SMS João Pessoa - Secretaria Municipal de Saúde de João Pessoa (PB) — Prova 2015
Paciente do sexo feminino, 68 anos, admitida na enfermaria com quadro de náuseas, em tratamento para osteoporose com vitamina D (1000 U/dia); nos exames a paciente apresenta hipercalcemia (cálcio sérico de 16 mg/dl), hipofosfatemia e PTH de 7,2 (normal: 12-65 pg/ml). Qual a principal causa da hipercalcemia e qual seria sua conduta inicial?
Hipercalcemia grave + PTH suprimido + hipofosfatemia → suspeitar de malignidade; conduta inicial: hidratação e bifosfonatos.
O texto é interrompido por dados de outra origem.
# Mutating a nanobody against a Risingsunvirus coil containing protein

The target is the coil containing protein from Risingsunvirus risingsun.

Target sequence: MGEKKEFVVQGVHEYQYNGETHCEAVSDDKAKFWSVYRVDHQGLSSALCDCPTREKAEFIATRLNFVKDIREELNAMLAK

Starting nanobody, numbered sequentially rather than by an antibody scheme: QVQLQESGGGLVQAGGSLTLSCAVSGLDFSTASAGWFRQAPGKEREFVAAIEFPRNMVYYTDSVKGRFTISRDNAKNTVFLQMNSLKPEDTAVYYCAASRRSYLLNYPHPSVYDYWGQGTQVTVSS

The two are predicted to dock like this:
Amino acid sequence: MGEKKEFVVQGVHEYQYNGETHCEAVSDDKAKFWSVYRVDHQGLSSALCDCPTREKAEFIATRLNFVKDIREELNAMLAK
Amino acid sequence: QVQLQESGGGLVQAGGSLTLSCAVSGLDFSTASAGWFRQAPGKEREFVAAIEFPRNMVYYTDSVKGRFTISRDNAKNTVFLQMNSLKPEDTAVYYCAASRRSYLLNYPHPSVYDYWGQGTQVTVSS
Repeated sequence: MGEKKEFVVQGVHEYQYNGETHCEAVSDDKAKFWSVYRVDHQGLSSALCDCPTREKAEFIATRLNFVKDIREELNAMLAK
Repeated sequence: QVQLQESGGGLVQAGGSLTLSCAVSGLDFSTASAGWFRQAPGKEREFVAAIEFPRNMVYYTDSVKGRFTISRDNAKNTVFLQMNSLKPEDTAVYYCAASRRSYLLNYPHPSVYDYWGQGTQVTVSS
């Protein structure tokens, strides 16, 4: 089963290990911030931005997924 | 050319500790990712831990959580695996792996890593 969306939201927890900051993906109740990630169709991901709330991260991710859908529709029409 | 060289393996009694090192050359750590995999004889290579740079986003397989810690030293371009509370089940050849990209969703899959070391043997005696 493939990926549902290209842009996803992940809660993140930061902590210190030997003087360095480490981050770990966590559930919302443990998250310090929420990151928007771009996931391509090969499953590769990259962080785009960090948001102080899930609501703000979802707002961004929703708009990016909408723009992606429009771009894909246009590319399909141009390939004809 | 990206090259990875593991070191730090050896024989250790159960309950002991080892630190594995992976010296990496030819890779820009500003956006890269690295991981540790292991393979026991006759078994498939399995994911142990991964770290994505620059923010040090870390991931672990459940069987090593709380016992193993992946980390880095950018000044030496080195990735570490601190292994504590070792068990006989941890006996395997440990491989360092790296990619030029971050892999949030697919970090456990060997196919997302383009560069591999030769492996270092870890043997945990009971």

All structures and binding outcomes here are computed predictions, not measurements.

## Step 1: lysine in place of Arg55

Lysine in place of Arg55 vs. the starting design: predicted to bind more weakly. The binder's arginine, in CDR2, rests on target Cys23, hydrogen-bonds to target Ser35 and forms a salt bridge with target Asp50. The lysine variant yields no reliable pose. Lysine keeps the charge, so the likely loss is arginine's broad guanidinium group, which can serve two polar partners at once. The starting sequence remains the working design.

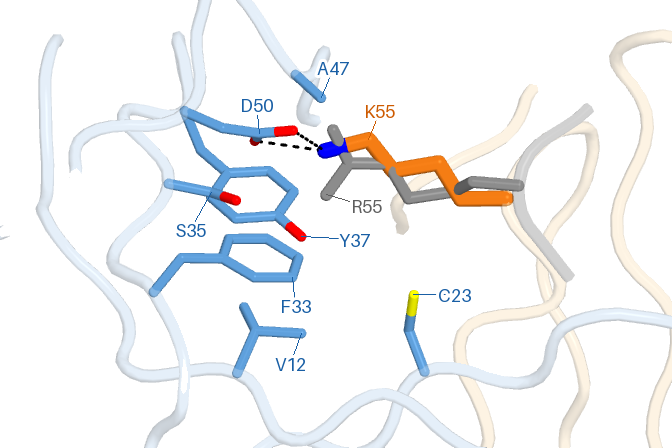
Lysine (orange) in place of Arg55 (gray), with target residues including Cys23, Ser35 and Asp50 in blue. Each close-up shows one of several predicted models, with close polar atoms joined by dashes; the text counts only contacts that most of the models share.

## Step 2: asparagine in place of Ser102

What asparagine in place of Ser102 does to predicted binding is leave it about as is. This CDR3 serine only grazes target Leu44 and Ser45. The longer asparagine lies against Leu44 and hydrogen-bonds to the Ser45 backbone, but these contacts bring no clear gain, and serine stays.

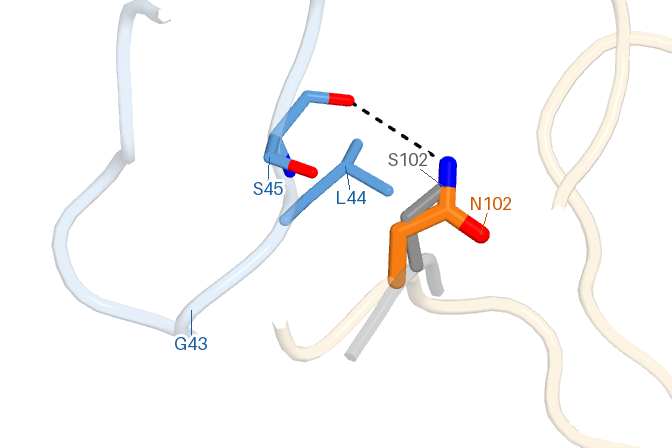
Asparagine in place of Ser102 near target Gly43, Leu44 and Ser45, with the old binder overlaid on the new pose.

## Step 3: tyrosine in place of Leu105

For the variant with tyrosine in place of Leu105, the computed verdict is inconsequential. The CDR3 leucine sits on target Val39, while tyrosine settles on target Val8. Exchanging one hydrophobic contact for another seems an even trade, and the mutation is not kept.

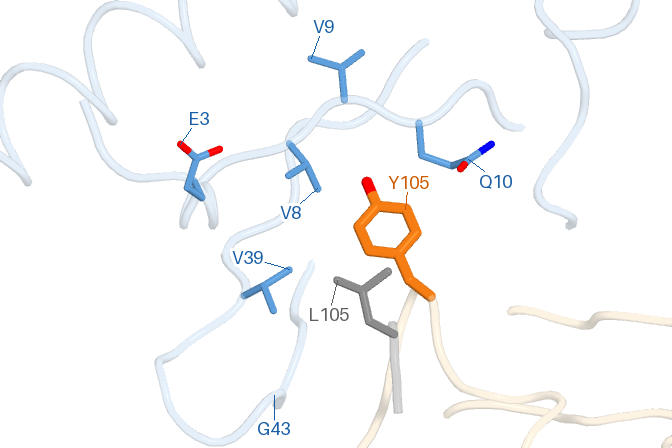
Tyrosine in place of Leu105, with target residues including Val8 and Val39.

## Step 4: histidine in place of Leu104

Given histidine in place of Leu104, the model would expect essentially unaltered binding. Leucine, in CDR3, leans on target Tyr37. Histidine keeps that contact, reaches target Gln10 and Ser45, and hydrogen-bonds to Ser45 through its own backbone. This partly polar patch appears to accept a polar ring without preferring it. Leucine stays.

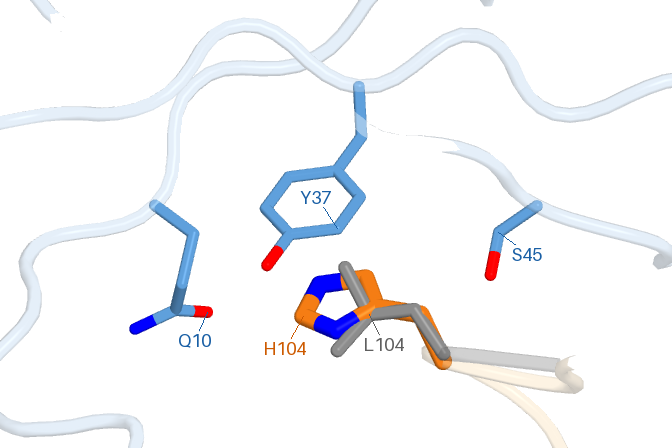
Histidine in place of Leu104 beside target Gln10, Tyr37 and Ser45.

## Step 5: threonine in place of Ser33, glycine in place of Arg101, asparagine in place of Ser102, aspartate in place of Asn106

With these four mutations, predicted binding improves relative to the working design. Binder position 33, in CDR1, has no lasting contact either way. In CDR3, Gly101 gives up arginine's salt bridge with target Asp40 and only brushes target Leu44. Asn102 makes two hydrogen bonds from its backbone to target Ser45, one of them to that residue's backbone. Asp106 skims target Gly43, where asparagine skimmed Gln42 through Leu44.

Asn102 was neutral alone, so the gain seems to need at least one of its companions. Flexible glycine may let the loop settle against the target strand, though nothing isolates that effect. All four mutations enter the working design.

A paciente apresenta hipercalcemia grave (16 mg/dL) com PTH suprimido (7,2 pg/ml) e hipofosfatemia. Essa tríade é altamente sugestiva de hipercalcemia da malignidade, que é a causa mais comum de hipercalcemia grave em pacientes hospitalizados. A conduta inicial envolve hidratação vigorosa e administração de bifosfonatos para reduzir o cálcio sérico.
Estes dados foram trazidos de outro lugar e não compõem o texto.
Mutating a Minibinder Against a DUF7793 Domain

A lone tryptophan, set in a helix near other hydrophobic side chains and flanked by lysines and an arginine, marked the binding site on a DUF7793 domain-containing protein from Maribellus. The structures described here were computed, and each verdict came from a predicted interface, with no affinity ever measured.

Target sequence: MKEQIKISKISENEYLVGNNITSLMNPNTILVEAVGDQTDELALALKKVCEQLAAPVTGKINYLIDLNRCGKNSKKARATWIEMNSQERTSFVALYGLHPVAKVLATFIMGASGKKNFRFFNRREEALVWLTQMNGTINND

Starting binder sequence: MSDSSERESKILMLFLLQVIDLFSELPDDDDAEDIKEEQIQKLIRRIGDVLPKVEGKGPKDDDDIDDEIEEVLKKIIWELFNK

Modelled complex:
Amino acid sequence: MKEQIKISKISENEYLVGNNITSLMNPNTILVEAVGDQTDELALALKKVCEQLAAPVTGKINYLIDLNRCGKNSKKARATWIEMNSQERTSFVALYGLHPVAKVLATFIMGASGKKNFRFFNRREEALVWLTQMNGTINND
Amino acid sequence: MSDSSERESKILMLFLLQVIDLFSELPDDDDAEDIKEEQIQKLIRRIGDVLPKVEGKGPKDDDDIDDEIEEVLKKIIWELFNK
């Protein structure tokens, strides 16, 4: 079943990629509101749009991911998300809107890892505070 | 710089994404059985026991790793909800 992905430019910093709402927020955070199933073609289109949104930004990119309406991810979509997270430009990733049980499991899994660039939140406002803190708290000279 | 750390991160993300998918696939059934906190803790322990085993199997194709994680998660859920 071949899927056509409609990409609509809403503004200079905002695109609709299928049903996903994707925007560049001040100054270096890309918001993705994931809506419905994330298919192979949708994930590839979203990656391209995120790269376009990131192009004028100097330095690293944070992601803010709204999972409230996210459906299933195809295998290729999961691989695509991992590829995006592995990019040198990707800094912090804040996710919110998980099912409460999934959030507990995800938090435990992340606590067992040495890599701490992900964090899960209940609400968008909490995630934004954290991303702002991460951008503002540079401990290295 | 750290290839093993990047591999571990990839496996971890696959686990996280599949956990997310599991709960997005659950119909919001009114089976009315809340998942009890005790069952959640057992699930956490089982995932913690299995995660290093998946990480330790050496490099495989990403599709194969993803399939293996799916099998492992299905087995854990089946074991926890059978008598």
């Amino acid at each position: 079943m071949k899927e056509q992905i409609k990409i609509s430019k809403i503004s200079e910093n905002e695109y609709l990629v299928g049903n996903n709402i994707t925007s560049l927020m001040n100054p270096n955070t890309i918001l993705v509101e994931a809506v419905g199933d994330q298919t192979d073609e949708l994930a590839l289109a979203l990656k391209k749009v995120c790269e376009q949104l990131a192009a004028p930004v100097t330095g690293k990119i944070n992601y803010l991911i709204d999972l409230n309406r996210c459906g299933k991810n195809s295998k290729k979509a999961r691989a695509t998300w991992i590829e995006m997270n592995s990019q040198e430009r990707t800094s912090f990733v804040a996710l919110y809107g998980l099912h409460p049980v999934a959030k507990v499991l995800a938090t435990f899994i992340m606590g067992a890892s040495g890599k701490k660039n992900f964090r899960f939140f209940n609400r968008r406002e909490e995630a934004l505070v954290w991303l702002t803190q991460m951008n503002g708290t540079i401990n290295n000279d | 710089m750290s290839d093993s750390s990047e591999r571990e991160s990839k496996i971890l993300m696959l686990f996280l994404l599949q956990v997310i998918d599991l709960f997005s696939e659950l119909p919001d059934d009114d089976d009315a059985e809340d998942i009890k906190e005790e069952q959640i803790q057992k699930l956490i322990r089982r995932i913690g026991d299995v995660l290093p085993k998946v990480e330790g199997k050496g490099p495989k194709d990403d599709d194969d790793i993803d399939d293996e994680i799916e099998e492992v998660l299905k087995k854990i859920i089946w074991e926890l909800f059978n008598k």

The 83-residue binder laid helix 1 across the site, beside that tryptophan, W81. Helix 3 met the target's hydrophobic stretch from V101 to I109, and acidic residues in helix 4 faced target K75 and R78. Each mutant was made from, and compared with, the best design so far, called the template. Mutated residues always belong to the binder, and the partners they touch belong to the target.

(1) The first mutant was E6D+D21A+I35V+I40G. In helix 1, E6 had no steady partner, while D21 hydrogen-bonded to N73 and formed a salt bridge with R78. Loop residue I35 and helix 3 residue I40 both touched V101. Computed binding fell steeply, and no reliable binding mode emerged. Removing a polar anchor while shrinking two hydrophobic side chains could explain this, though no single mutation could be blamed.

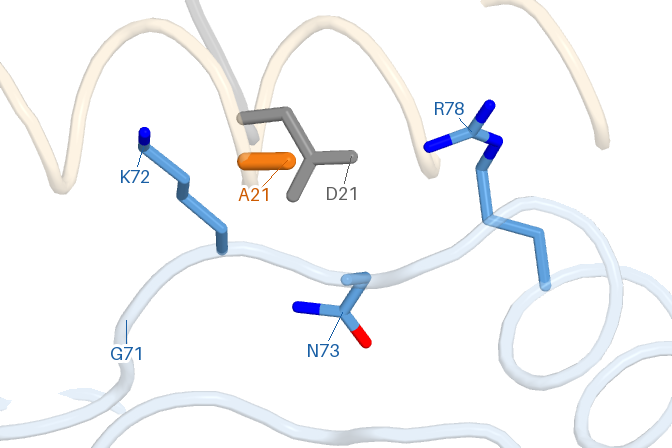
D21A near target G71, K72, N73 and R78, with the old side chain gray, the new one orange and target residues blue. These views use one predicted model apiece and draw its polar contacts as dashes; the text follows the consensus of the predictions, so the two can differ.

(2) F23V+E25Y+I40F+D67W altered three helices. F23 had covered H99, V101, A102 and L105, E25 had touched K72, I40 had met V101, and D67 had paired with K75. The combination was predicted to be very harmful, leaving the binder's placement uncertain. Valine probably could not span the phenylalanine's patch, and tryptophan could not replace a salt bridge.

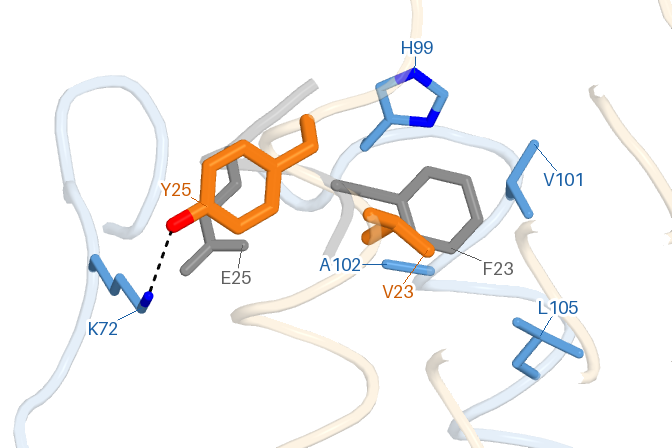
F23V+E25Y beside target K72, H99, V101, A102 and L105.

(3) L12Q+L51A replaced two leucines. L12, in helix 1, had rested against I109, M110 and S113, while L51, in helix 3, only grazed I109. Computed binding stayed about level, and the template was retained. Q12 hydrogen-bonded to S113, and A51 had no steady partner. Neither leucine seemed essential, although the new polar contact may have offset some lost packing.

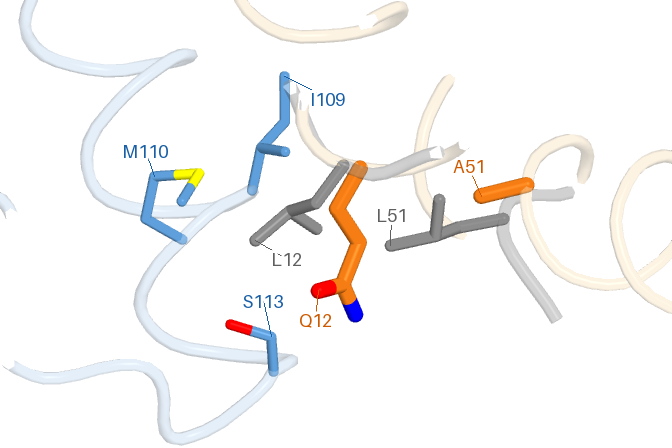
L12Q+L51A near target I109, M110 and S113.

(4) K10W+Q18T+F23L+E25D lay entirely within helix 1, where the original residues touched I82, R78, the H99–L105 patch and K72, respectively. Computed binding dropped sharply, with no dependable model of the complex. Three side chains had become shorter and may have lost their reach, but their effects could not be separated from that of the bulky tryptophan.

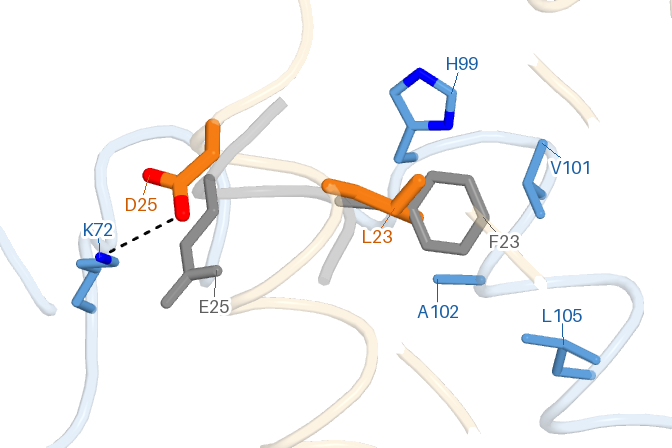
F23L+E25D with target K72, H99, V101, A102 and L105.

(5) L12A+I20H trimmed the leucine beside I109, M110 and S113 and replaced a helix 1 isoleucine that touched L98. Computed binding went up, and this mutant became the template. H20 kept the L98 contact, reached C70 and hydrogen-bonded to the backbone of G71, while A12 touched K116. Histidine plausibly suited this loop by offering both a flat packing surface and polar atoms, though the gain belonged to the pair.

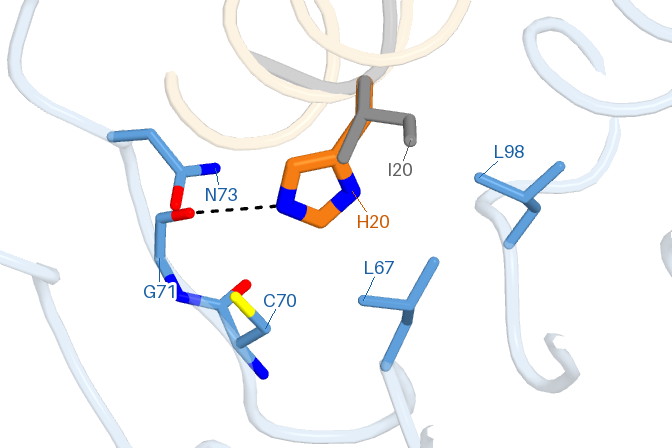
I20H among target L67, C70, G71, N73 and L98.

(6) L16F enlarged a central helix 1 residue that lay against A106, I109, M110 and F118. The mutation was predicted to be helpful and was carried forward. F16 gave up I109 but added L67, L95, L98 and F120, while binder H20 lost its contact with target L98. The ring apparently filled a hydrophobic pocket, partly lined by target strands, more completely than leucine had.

A hipercalcemia é um distúrbio eletrolítico comum, e sua etiologia varia amplamente. Em pacientes hospitalizados com hipercalcemia grave (cálcio sérico > 14 mg/dL), a malignidade é a causa mais frequente. A apresentação clínica pode incluir náuseas, vômitos, constipação, poliúria, polidipsia, letargia e confusão, refletindo os efeitos do cálcio elevado em múltiplos sistemas. A identificação rápida da causa e o tratamento adequado são cruciais para prevenir complicações graves. A chave para o diagnóstico diferencial da hipercalcemia reside na avaliação do paratormônio (PTH). No caso apresentado, a paciente tem hipercalcemia grave (16 mg/dL) com PTH suprimido (7,2 pg/ml, abaixo do normal), o que exclui hiperparatireoidismo primário e sugere uma causa não-PTH-dependente. A hipofosfatemia também é consistente com a hipercalcemia da malignidade, especialmente quando mediada por PTHrP, que mimetiza os efeitos do PTH no osso e no rim, mas não na produção de 1,25-di-hidroxivitamina D. A idade avançada e a presença de náuseas reforçam a suspeita de malignidade. A conduta inicial para hipercalcemia grave é a hidratação intravenosa agressiva com solução salina isotônica para expandir o volume intravascular e promover a calciúria. Após a hidratação, os bifosfonatos intravenosos (como pamidronato ou ácido zoledrônico) são a terapia de escolha, pois inibem a reabsorção óssea osteoclástica e são eficazes na redução dos níveis de cálcio. Outras terapias, como calcitonina e denosumabe, podem ser usadas em casos refratários ou específicos, mas a hidratação e os bifosfonatos são a base do tratamento agudo.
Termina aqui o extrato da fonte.